Write out each line of the records that has "those" in it.

## Provided records
__________________________________________________

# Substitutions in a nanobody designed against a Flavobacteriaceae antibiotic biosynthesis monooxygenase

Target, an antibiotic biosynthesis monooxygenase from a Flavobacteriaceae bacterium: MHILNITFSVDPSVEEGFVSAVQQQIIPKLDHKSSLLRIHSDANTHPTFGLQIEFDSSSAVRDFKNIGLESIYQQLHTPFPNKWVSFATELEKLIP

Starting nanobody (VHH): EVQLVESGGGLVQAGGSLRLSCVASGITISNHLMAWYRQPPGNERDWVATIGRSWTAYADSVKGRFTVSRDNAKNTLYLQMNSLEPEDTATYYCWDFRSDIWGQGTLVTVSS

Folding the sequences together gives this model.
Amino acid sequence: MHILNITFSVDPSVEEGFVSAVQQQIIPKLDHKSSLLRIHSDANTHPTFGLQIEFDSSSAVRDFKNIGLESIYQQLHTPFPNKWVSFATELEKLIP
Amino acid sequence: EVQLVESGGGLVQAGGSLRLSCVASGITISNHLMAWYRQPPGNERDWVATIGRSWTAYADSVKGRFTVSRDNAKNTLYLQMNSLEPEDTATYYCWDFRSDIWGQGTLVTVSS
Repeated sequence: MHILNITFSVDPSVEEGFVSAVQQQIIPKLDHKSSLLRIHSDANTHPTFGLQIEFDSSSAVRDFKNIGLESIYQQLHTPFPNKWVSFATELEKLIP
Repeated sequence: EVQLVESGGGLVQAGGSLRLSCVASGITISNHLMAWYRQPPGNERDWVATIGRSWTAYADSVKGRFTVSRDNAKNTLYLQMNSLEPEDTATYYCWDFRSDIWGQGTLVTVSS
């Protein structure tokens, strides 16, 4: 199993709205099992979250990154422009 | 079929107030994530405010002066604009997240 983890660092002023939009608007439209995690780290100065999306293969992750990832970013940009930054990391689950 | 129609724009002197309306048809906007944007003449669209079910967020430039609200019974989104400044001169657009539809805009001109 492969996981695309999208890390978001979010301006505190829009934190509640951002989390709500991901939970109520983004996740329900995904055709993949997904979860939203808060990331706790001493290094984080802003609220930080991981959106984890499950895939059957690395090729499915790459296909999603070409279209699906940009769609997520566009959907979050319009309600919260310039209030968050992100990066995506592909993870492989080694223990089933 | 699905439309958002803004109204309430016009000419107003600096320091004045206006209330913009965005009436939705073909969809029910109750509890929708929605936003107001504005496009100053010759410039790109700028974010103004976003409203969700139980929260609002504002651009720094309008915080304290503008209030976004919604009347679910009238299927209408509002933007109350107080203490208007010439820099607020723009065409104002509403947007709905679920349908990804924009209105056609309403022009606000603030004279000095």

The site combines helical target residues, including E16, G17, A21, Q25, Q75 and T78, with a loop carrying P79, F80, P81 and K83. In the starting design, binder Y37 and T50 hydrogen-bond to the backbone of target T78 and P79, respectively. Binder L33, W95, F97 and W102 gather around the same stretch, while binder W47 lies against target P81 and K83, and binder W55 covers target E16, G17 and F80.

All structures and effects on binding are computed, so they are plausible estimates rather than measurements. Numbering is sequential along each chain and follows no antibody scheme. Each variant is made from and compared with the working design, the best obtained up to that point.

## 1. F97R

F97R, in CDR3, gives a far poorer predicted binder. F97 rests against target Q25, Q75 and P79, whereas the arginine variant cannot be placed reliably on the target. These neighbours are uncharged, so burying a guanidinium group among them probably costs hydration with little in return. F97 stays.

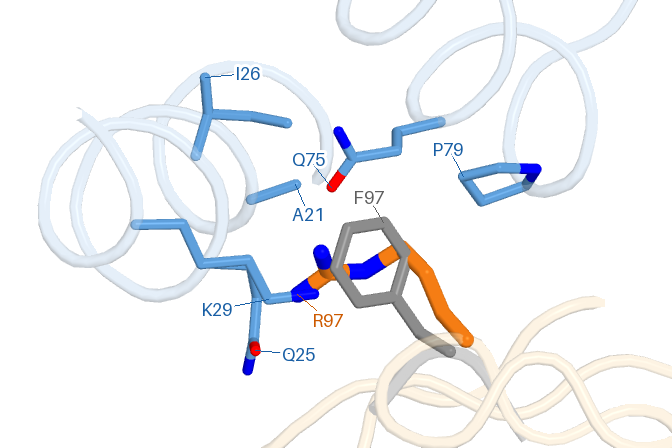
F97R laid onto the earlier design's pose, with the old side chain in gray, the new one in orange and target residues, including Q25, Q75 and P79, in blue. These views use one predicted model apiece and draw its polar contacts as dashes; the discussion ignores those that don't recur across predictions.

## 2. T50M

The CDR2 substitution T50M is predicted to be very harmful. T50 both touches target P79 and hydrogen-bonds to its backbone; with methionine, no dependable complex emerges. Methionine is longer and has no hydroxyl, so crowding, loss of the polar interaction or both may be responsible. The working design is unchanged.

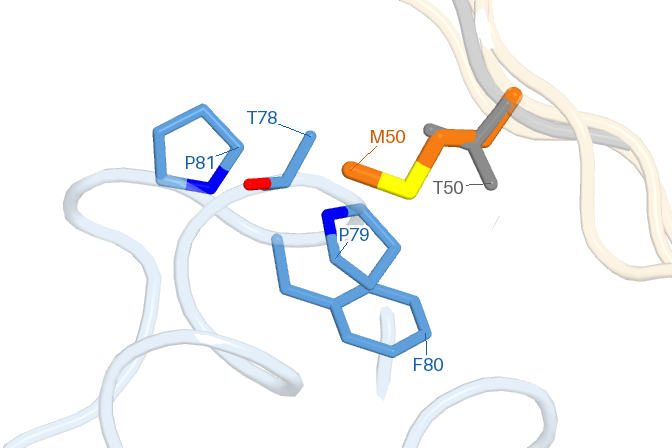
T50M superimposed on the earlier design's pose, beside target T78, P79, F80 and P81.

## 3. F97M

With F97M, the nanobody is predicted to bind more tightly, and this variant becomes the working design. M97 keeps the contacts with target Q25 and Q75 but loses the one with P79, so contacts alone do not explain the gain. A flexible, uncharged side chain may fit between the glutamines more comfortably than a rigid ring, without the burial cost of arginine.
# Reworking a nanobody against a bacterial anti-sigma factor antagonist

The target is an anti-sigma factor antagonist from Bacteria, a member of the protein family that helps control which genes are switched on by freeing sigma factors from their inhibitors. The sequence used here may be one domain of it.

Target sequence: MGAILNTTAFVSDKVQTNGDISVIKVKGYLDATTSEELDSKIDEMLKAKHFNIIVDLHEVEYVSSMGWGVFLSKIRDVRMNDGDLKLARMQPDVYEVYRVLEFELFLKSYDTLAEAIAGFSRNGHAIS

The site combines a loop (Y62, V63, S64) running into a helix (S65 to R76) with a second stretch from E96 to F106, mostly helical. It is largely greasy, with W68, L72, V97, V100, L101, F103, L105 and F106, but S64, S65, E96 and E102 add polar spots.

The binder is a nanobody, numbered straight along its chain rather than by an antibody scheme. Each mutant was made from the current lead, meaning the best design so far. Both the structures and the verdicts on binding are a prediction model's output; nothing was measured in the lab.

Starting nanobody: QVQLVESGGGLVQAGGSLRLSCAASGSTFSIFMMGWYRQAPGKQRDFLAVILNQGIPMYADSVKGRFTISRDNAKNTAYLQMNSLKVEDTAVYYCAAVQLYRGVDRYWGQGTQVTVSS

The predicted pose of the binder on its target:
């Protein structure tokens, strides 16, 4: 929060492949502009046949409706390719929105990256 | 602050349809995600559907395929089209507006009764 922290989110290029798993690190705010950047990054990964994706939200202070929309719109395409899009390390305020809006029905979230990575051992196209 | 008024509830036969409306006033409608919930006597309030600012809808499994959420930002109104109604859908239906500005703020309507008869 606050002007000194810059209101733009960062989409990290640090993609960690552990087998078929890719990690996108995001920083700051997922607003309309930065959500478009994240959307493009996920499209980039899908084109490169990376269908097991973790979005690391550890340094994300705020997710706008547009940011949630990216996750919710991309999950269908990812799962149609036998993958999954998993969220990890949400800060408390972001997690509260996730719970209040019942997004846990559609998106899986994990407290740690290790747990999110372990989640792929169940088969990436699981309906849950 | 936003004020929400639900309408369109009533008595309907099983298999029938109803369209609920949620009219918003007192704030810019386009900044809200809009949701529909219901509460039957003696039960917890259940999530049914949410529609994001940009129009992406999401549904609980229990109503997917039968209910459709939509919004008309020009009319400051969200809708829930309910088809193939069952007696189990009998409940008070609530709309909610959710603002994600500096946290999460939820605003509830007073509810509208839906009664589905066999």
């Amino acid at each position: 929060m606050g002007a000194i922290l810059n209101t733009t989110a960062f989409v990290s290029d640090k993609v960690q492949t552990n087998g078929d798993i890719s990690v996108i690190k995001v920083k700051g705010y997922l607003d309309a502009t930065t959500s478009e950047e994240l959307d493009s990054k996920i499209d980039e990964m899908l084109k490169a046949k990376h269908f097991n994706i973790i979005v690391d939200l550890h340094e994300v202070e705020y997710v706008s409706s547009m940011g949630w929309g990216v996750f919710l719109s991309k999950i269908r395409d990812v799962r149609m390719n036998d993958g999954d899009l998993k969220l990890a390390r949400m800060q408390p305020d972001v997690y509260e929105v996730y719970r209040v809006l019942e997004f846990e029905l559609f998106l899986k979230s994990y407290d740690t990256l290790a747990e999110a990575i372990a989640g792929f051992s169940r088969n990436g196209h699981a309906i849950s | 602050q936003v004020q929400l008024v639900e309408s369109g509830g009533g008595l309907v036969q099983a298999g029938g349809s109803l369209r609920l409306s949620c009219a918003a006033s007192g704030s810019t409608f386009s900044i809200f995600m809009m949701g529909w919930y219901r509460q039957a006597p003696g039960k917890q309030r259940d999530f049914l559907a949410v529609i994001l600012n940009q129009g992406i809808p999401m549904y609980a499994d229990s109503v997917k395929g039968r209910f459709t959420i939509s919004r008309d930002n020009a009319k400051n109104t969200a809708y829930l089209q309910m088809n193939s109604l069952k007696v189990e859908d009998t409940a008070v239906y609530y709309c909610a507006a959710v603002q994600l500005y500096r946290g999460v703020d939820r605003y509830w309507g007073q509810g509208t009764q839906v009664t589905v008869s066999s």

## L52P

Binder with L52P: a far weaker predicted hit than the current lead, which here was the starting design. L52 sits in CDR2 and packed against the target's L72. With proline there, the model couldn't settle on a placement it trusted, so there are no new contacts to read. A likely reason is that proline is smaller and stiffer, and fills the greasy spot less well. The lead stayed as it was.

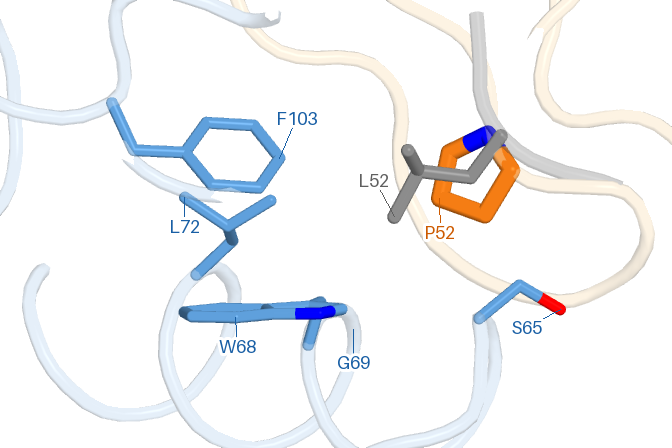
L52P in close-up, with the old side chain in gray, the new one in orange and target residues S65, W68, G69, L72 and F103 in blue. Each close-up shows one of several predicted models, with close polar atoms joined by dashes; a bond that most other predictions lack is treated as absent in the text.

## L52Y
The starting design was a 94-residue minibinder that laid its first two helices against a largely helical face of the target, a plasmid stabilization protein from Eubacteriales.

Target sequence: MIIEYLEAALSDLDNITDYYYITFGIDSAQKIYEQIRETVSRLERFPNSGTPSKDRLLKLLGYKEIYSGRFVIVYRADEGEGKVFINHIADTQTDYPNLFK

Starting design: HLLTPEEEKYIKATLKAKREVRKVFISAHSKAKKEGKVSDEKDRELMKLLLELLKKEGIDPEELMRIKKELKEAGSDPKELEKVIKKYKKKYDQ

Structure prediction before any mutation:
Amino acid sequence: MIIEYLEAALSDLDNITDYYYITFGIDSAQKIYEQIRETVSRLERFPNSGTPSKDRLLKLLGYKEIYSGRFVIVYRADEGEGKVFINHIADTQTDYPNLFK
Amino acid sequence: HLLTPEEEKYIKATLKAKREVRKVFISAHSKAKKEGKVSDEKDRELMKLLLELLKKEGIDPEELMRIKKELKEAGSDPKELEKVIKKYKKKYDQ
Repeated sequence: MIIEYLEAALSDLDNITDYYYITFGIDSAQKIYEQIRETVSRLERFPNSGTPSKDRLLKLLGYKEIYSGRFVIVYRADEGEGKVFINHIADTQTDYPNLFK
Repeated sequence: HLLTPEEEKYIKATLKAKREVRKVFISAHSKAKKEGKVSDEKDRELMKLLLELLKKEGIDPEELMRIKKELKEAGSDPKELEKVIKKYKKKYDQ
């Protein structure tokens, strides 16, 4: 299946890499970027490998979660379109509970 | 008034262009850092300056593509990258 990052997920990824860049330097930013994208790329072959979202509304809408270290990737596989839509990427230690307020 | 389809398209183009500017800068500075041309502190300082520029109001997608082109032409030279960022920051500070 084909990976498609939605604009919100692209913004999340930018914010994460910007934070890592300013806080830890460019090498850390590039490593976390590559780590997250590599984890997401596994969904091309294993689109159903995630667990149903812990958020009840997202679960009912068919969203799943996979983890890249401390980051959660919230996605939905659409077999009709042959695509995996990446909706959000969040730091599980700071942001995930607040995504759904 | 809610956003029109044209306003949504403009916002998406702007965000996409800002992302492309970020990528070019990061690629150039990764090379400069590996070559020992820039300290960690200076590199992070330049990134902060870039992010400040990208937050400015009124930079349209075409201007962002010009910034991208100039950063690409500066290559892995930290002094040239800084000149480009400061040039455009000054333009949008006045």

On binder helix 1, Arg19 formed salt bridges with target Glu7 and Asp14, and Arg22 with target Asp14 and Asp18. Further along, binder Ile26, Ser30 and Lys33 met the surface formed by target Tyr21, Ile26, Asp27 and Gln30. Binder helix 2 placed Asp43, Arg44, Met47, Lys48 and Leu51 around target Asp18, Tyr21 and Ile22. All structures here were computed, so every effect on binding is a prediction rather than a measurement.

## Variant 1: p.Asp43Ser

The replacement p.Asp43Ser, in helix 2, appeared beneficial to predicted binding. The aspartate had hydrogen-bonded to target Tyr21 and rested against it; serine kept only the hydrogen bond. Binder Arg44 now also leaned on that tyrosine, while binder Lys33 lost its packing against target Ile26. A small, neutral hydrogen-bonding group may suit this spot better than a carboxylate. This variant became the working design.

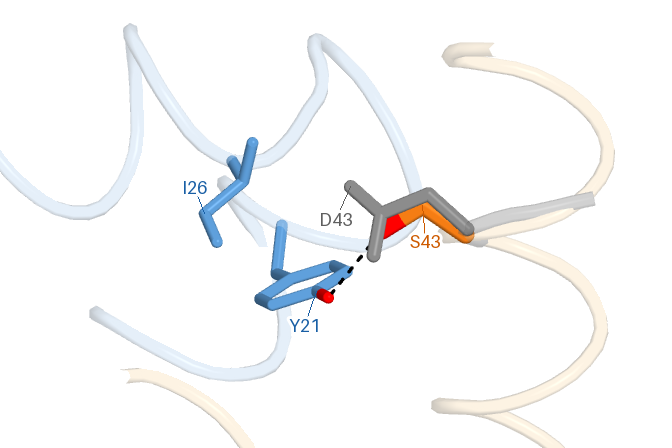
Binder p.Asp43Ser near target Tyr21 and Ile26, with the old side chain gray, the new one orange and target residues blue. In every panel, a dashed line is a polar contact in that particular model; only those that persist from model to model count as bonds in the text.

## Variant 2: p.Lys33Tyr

__________________________________________________

## Exercise response
F97R laid onto the earlier design's pose, with the old side chain in gray, the new one in orange and target residues, including Q25, Q75 and P79, in blue. These views use one predicted model apiece and draw its polar contacts as dashes; the discussion ignores those that don't recur across predictions.
Binder p.Asp43Ser near target Tyr21 and Ile26, with the old side chain gray, the new one orange and target residues blue. In every panel, a dashed line is a polar contact in that particular model; only those that persist from model to model count as bonds in the text.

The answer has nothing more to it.